### Problem requirements
From the line containing "With W68F and" down to the line containing "I79W is predicted", copy out the entries below exactly, both lines included, and nothing else; pictures do not belong in the copy.

### Data
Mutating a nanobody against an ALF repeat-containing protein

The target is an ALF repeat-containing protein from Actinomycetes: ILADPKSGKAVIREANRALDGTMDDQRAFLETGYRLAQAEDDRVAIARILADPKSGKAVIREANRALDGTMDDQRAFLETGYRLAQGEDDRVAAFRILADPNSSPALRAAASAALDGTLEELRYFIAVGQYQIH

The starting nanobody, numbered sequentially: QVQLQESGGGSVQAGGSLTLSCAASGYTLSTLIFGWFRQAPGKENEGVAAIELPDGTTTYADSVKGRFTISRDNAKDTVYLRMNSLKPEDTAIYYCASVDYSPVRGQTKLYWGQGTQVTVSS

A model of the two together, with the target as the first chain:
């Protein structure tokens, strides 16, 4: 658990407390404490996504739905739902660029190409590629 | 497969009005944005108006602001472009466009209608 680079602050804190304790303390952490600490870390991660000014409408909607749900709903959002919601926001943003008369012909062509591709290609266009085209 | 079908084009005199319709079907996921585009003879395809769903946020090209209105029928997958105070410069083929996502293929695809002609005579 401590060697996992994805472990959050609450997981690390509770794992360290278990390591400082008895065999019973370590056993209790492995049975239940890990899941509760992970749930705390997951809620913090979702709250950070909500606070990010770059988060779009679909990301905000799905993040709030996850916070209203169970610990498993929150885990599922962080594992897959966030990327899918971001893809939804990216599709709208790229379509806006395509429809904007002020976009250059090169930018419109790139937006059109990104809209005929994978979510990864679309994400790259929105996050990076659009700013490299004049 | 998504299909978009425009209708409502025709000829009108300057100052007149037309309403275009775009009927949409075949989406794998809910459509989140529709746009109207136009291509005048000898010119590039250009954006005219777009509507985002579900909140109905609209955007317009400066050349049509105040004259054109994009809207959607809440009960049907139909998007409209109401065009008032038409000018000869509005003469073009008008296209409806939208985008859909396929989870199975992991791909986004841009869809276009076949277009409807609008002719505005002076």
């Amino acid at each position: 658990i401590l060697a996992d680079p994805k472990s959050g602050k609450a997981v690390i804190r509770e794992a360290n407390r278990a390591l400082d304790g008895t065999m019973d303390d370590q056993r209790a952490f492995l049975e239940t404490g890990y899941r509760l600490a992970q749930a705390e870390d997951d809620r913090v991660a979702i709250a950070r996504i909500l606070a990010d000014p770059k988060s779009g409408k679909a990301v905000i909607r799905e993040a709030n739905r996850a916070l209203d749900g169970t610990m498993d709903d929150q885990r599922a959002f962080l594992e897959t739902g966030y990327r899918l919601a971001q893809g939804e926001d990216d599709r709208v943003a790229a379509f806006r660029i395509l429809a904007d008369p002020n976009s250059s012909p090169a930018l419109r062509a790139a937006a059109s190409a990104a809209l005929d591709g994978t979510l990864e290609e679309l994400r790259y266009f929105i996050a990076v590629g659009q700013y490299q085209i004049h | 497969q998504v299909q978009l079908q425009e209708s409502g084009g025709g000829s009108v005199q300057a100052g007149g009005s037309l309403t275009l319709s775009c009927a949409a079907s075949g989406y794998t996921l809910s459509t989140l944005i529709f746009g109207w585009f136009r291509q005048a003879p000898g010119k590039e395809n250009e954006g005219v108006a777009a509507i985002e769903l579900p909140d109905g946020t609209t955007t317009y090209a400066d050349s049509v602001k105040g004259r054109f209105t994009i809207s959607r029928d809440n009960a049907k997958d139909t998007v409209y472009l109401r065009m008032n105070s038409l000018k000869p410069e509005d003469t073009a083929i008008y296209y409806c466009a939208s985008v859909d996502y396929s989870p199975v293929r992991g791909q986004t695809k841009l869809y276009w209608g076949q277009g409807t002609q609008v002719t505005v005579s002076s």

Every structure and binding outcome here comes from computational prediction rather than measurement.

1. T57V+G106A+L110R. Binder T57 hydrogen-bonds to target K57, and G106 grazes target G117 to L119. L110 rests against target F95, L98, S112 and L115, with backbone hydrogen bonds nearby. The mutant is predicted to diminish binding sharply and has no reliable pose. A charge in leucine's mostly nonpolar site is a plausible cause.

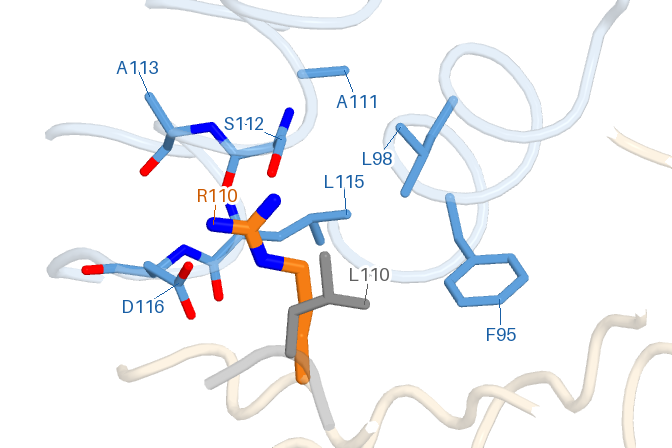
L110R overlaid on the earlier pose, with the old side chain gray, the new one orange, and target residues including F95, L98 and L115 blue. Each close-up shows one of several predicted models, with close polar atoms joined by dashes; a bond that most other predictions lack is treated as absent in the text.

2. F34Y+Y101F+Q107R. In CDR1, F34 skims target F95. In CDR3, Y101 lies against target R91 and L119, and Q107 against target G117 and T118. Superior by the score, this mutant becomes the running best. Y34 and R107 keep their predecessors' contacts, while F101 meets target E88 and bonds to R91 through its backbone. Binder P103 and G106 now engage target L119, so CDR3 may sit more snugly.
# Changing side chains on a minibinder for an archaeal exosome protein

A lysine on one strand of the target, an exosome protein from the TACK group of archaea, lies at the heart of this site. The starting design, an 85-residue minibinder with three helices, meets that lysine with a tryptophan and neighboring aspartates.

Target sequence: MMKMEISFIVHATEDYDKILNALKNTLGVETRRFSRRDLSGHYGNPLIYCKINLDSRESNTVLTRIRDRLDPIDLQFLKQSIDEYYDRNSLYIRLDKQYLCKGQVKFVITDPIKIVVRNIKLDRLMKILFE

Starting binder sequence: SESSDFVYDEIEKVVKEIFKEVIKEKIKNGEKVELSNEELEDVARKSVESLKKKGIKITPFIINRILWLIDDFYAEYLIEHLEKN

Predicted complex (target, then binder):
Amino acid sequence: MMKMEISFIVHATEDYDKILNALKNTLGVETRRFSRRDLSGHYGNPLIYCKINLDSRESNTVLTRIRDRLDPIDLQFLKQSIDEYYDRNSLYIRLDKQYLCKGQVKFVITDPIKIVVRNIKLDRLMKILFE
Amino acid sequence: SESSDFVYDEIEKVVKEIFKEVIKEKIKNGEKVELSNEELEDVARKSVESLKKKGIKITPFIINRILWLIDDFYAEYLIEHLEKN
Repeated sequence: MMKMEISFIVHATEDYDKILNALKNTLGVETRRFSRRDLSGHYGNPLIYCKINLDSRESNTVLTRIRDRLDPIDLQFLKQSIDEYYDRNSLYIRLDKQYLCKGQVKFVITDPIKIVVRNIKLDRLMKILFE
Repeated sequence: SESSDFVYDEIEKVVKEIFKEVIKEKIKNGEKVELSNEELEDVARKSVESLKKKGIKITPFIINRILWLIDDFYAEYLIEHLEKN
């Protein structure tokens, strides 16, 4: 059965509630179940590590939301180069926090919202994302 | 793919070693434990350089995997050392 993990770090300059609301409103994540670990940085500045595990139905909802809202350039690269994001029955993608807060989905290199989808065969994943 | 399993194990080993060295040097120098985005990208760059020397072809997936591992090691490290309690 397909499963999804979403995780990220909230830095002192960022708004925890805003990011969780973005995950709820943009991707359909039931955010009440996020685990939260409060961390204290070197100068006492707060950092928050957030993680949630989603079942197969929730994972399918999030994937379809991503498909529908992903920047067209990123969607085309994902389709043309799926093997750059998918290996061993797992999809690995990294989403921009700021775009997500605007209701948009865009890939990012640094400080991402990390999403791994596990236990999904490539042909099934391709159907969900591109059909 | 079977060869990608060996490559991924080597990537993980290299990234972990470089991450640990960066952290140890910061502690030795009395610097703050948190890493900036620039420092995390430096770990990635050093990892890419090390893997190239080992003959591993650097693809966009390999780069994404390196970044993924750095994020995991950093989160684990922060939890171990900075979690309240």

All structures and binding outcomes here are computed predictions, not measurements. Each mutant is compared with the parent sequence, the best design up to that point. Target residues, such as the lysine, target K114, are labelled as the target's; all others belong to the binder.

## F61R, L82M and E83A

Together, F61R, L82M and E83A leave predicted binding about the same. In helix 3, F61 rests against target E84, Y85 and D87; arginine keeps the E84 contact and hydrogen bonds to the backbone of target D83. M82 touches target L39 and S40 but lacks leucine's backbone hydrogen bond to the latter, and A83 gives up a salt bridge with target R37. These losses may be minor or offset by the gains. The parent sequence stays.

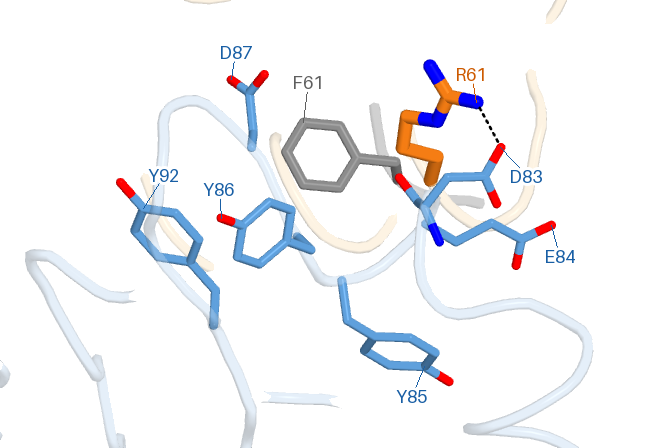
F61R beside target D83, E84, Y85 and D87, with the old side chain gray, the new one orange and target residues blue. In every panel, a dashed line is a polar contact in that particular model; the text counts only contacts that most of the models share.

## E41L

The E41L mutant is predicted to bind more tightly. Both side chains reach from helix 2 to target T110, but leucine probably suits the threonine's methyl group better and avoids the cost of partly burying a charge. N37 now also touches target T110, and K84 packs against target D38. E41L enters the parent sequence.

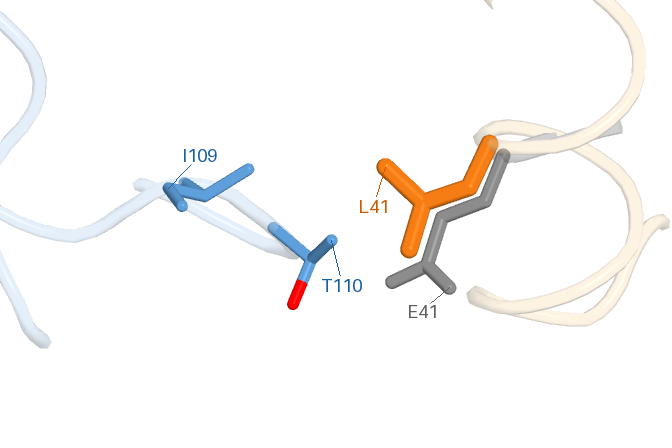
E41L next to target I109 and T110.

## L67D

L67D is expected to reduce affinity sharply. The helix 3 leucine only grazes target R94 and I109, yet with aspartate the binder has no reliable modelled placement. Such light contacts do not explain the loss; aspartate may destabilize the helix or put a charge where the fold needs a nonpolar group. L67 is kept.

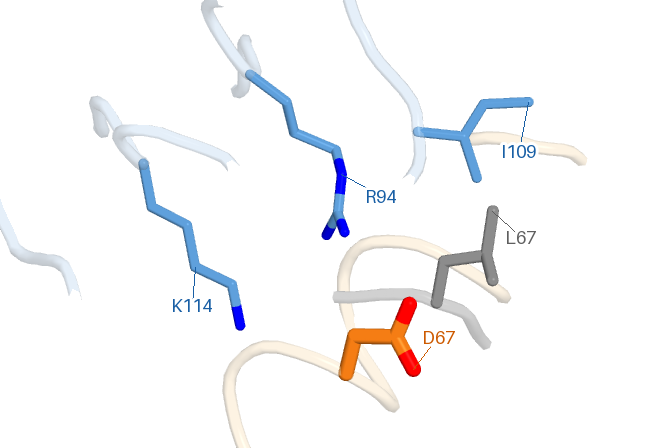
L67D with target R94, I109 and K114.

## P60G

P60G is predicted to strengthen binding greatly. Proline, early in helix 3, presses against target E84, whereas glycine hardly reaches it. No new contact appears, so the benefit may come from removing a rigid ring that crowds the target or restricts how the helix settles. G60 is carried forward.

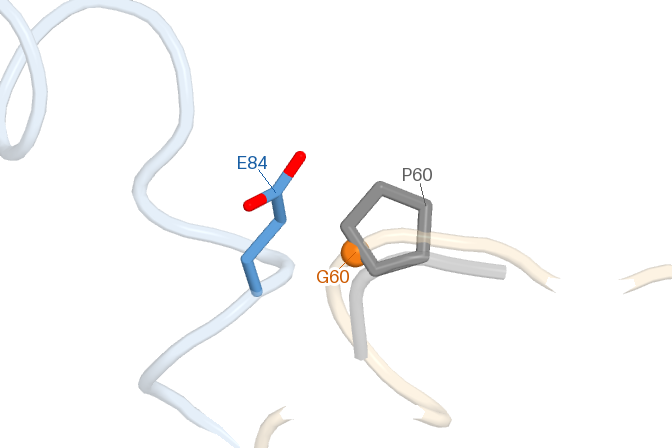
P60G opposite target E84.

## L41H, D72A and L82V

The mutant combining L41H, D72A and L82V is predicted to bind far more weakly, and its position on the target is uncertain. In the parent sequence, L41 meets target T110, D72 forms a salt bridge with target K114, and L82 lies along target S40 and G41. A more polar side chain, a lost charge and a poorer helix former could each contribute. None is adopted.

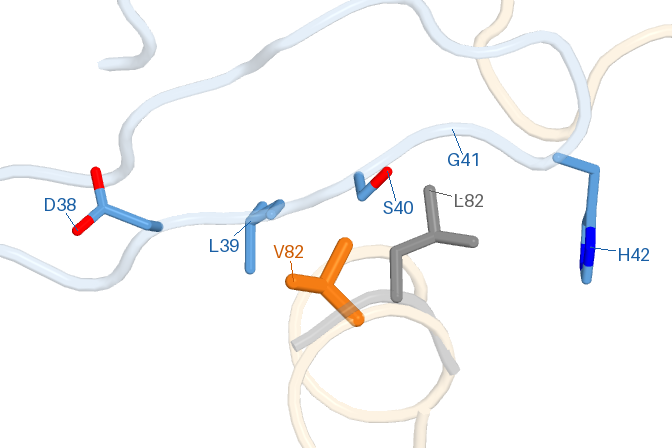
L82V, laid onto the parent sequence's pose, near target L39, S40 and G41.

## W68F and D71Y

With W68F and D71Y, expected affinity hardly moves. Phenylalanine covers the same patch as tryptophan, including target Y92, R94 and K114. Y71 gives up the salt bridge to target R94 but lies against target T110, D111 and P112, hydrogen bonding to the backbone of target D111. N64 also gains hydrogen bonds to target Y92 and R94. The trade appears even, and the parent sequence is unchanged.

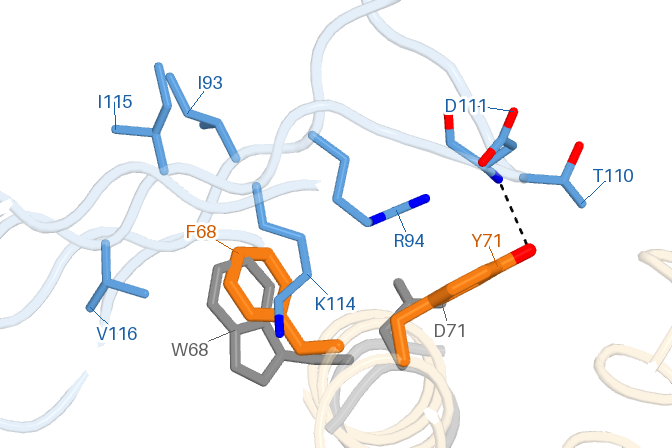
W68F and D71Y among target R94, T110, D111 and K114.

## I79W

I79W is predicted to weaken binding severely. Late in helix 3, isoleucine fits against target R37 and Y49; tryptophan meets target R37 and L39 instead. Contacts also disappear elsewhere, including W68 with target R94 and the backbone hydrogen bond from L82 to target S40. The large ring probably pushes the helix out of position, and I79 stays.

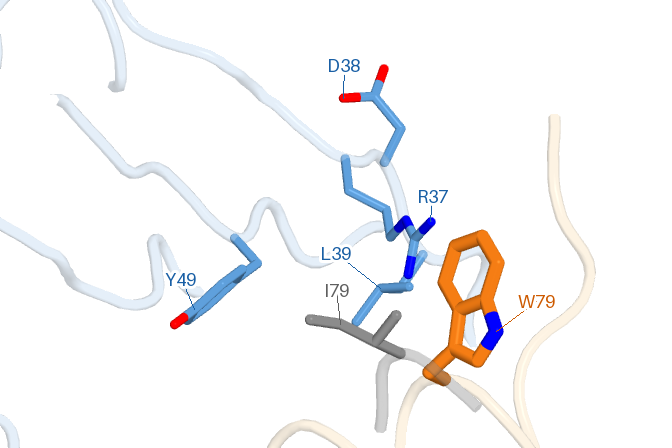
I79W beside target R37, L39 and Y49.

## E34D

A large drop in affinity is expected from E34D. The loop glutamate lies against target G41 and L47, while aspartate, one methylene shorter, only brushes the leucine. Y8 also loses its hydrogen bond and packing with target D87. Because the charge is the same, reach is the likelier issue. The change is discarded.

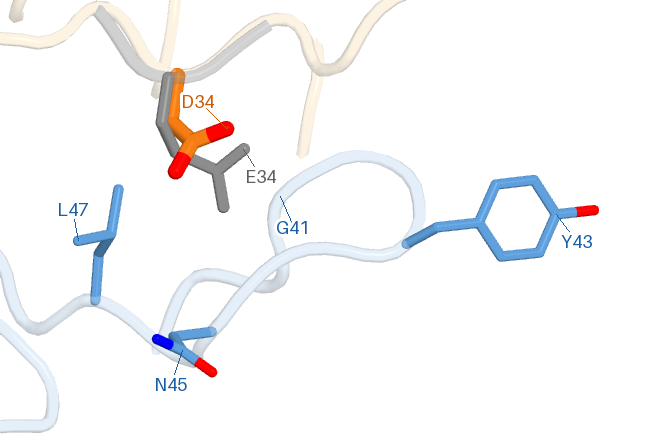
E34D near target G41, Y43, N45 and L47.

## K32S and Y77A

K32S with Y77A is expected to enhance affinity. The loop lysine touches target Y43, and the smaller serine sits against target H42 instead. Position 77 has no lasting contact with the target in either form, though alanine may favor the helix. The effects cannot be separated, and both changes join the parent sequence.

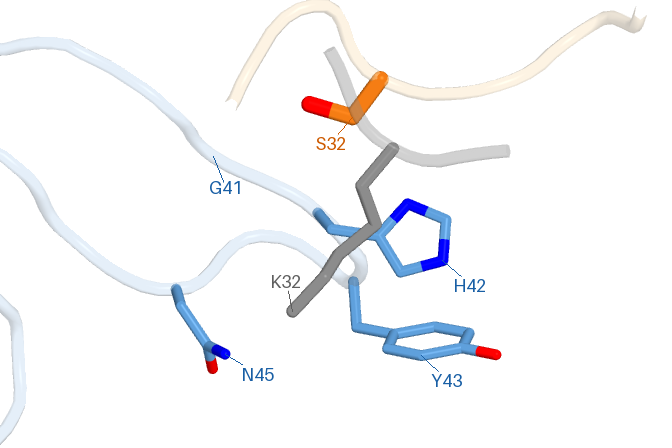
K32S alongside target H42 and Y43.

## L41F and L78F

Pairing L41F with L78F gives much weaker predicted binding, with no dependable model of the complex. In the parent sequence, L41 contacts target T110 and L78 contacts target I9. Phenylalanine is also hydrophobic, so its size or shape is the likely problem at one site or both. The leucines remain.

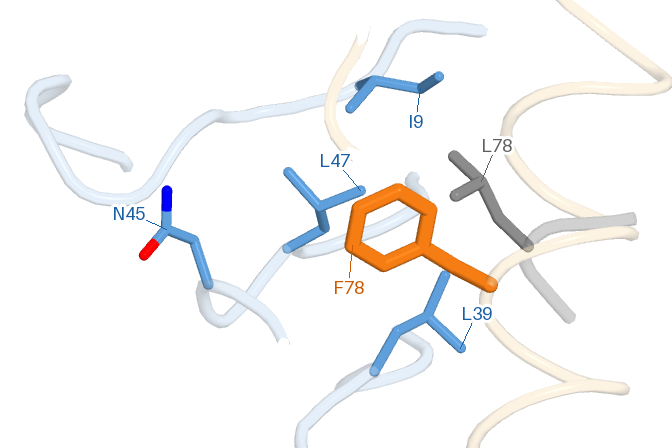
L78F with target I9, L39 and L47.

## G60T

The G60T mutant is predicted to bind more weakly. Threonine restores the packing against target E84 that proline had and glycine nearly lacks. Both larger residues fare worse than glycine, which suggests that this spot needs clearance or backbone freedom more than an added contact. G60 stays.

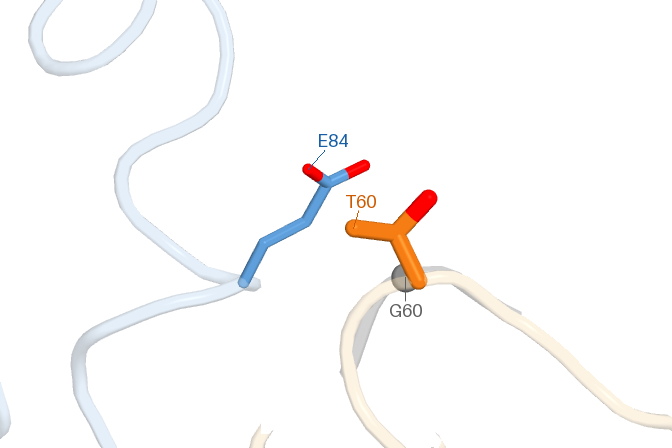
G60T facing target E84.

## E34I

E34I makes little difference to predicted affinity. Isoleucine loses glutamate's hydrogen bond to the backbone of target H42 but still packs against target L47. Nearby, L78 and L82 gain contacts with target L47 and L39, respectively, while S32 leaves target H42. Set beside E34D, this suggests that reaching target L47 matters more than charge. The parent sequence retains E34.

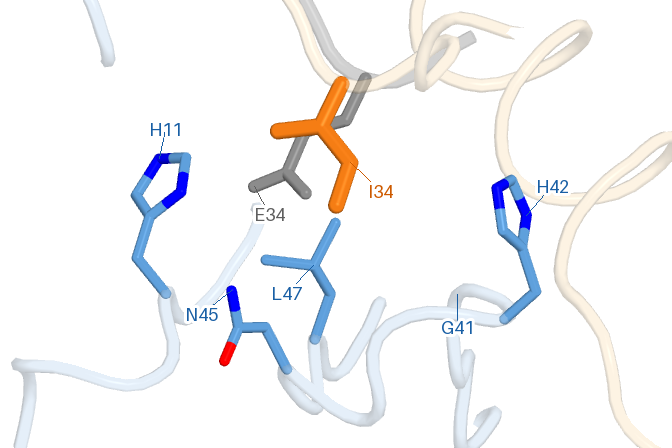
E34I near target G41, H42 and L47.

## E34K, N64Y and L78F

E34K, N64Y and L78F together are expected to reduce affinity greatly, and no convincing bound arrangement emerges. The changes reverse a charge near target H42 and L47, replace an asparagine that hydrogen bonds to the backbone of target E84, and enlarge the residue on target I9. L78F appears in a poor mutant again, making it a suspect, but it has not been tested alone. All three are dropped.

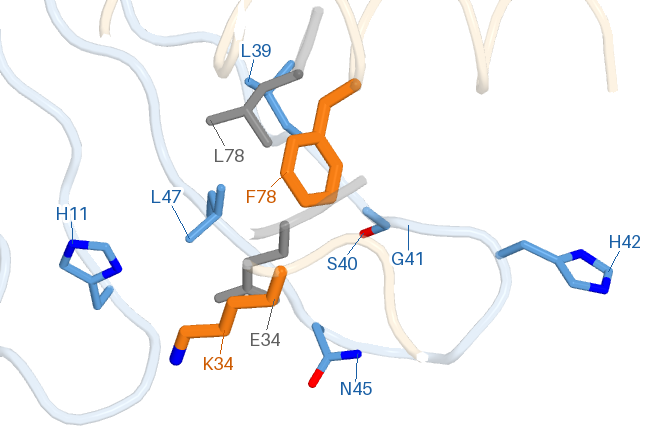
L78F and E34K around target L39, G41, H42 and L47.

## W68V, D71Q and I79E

### Answer to this exercise
With W68F and D71Y, expected affinity hardly moves. Phenylalanine covers the same patch as tryptophan, including target Y92, R94 and K114. Y71 gives up the salt bridge to target R94 but lies against target T110, D111 and P112, hydrogen bonding to the backbone of target D111. N64 also gains hydrogen bonds to target Y92 and R94. The trade appears even, and the parent sequence is unchanged.

W68F and D71Y among target R94, T110, D111 and K114.

## I79W

I79W is predicted to weaken binding severely. Late in helix 3, isoleucine fits against target R37 and Y49; tryptophan meets target R37 and L39 instead. Contacts also disappear elsewhere, including W68 with target R94 and the backbone hydrogen bond from L82 to target S40. The large ring probably pushes the helix out of position, and I79 stays.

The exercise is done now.